Task details
Look over the lines below. Report each one that includes the string "gray".

Data excerpts
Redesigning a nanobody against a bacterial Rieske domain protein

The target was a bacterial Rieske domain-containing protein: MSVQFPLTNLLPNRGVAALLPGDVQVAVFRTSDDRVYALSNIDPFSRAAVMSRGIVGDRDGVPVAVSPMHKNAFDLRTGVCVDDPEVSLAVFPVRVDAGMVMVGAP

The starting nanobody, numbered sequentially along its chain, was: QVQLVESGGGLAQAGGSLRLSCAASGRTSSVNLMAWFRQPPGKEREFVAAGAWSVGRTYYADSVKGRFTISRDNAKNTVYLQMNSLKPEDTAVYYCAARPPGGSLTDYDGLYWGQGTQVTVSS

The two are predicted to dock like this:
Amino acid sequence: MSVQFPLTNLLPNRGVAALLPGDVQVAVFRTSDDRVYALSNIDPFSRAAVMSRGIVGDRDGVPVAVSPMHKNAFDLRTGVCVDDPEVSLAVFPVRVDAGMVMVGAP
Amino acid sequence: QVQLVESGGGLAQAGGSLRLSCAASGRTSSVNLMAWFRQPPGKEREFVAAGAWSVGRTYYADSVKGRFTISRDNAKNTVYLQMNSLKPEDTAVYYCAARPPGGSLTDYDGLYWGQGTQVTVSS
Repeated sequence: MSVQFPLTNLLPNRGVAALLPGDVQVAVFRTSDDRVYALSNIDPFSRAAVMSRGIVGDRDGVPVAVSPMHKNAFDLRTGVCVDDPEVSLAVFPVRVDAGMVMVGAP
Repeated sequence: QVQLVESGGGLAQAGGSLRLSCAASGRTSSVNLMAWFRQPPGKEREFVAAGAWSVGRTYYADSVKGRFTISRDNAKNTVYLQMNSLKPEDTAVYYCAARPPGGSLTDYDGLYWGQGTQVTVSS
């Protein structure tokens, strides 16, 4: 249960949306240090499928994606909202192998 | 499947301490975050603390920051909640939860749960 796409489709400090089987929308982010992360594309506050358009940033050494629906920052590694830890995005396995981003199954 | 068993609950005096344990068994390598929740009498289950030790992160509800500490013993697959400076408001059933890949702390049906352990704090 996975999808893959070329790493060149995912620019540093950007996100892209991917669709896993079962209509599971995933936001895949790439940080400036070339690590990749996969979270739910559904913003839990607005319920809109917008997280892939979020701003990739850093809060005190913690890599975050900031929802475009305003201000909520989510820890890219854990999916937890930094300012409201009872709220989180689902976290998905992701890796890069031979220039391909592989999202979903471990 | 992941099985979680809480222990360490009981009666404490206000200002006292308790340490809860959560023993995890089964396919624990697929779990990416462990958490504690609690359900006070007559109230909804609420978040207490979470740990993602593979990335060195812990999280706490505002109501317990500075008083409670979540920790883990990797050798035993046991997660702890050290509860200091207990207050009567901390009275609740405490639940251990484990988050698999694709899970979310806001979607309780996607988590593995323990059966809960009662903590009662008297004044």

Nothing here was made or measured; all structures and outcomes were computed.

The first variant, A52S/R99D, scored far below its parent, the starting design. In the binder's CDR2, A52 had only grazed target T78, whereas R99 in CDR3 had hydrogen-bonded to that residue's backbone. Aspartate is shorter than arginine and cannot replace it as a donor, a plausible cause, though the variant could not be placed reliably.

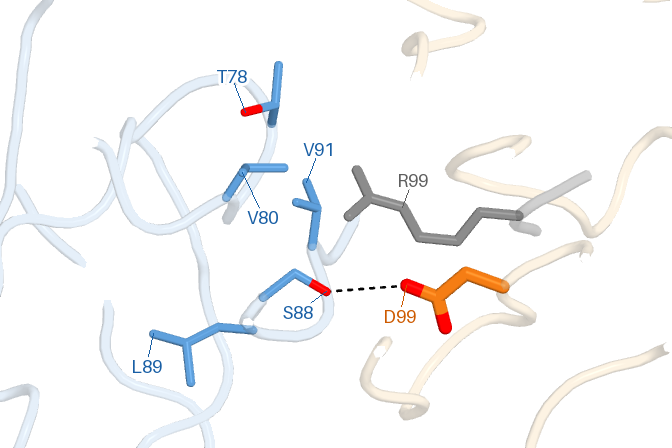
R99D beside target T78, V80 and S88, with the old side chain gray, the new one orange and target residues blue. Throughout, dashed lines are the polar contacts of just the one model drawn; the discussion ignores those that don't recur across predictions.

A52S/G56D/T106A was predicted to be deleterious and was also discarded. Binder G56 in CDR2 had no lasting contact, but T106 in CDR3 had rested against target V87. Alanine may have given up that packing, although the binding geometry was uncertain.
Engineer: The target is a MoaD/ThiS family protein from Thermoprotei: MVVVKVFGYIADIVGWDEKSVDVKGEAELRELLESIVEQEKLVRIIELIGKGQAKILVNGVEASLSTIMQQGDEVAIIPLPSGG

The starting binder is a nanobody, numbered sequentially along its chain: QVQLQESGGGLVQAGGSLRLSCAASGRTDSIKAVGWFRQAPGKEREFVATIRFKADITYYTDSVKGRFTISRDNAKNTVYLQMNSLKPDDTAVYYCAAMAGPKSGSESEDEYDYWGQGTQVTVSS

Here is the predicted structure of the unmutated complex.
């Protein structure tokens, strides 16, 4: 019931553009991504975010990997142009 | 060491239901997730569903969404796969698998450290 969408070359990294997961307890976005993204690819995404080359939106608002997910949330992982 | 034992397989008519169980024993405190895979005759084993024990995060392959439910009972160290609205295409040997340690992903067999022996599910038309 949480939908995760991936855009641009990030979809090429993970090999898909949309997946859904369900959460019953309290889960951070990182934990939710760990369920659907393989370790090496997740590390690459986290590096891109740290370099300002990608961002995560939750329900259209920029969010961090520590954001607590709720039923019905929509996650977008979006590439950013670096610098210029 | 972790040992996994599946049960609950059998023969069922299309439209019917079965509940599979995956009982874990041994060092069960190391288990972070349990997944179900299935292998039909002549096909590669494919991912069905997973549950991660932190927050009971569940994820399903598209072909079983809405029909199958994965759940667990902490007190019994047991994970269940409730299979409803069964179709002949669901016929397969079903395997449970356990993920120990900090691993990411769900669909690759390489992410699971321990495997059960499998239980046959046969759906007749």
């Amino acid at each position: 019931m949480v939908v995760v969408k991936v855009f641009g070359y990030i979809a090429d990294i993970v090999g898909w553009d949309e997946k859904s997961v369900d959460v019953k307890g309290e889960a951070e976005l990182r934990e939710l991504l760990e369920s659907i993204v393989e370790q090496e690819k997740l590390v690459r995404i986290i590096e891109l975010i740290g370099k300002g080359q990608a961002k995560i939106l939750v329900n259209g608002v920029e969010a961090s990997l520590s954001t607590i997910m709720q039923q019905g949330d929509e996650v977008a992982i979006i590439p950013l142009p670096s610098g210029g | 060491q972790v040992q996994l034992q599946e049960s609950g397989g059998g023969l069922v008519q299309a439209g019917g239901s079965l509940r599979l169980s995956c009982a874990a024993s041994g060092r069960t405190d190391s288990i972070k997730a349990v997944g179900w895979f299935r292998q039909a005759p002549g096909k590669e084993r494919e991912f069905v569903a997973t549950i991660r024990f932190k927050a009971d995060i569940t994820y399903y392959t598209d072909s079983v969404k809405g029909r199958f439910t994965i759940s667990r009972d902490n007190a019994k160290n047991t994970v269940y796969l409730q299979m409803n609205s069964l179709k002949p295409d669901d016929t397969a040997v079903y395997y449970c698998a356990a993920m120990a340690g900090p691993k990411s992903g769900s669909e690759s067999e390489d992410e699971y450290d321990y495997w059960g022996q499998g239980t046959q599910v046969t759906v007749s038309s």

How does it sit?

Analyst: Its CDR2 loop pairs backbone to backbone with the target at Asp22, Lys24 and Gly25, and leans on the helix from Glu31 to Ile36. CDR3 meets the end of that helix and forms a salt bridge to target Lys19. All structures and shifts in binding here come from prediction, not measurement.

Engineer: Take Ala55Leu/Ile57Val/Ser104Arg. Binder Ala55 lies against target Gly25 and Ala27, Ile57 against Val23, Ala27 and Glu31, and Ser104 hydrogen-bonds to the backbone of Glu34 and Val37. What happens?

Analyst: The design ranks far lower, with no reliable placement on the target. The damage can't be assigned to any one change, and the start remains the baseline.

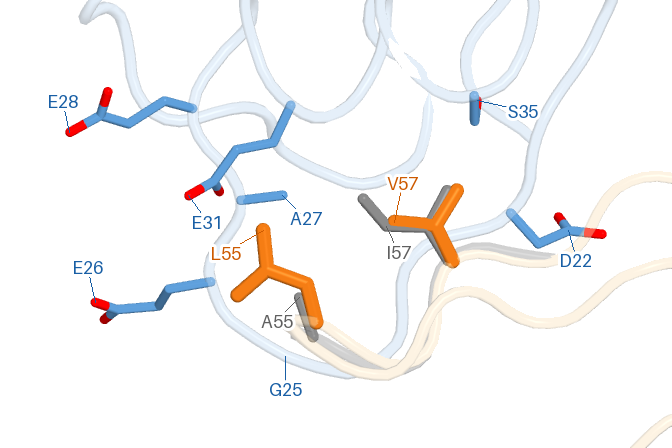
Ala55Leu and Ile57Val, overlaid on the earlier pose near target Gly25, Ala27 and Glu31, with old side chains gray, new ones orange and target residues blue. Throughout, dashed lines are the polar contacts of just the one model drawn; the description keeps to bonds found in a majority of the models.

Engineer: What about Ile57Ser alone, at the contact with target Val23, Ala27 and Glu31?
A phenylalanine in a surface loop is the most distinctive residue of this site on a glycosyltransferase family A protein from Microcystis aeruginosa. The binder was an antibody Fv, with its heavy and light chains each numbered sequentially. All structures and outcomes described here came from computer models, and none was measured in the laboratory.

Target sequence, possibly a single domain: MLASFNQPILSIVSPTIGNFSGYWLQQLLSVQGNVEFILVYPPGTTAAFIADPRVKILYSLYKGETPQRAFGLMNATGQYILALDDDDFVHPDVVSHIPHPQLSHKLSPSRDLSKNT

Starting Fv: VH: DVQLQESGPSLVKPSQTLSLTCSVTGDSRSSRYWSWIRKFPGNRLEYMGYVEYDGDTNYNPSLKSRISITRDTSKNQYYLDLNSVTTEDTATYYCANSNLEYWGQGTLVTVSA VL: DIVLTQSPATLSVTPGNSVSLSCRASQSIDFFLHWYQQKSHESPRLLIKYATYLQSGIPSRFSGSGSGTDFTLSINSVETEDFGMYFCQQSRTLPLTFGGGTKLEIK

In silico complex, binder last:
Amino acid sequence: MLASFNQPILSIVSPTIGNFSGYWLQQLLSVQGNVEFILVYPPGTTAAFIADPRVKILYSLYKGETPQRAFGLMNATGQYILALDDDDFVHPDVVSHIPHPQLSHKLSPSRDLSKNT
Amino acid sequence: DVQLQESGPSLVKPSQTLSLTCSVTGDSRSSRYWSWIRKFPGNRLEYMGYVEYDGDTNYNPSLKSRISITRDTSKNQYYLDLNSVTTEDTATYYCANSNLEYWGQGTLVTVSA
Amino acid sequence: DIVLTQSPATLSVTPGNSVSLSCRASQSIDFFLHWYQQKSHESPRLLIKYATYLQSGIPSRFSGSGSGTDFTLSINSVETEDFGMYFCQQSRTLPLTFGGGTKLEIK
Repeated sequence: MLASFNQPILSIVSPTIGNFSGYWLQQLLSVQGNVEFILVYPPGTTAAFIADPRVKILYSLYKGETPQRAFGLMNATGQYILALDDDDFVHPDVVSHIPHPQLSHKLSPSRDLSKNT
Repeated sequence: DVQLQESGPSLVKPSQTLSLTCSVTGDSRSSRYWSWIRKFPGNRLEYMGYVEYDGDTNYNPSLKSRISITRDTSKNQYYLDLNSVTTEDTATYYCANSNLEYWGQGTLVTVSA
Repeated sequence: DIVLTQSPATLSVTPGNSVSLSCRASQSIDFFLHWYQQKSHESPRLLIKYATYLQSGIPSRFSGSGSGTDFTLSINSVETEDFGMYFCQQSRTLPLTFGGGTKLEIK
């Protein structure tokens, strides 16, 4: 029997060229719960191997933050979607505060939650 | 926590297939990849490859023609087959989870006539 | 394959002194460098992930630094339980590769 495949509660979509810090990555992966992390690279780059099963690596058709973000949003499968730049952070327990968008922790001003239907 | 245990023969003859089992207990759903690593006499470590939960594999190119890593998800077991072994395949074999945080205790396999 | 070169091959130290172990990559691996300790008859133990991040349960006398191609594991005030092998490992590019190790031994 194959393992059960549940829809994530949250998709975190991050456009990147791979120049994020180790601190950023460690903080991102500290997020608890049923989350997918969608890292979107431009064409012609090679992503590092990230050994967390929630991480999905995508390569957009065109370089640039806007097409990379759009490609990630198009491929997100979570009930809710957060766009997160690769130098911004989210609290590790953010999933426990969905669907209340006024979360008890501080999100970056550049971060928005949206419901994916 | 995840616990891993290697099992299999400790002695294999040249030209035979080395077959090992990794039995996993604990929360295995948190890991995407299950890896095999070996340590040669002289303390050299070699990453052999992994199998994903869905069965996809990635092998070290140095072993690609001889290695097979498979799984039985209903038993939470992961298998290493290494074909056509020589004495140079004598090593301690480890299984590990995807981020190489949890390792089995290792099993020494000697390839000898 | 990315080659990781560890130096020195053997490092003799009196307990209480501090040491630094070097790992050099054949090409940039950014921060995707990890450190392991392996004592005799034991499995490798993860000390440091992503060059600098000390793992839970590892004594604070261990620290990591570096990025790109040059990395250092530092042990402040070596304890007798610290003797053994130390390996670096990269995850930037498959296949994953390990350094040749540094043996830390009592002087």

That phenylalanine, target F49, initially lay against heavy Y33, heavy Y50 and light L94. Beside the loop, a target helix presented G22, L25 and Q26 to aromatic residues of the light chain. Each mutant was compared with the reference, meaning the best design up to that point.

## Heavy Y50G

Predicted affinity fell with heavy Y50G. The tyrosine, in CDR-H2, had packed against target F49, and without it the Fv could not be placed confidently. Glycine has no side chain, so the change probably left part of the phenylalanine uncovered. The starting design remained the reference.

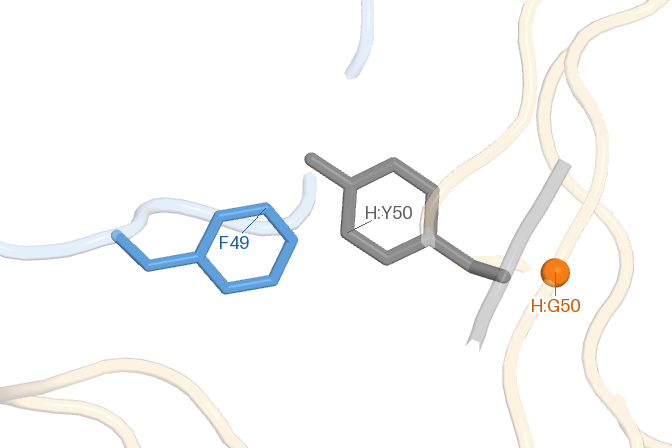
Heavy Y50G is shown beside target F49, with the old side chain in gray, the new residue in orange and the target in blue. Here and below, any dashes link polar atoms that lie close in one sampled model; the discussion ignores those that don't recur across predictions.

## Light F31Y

Output for this exercise
R99D beside target T78, V80 and S88, with the old side chain gray, the new one orange and target residues blue. Throughout, dashed lines are the polar contacts of just the one model drawn; the discussion ignores those that don't recur across predictions.
Ala55Leu and Ile57Val, overlaid on the earlier pose near target Gly25, Ala27 and Glu31, with old side chains gray, new ones orange and target residues blue. Throughout, dashed lines are the polar contacts of just the one model drawn; the description keeps to bonds found in a majority of the models.
Heavy Y50G is shown beside target F49, with the old side chain in gray, the new residue in orange and the target in blue. Here and below, any dashes link polar atoms that lie close in one sampled model; the discussion ignores those that don't recur across predictions.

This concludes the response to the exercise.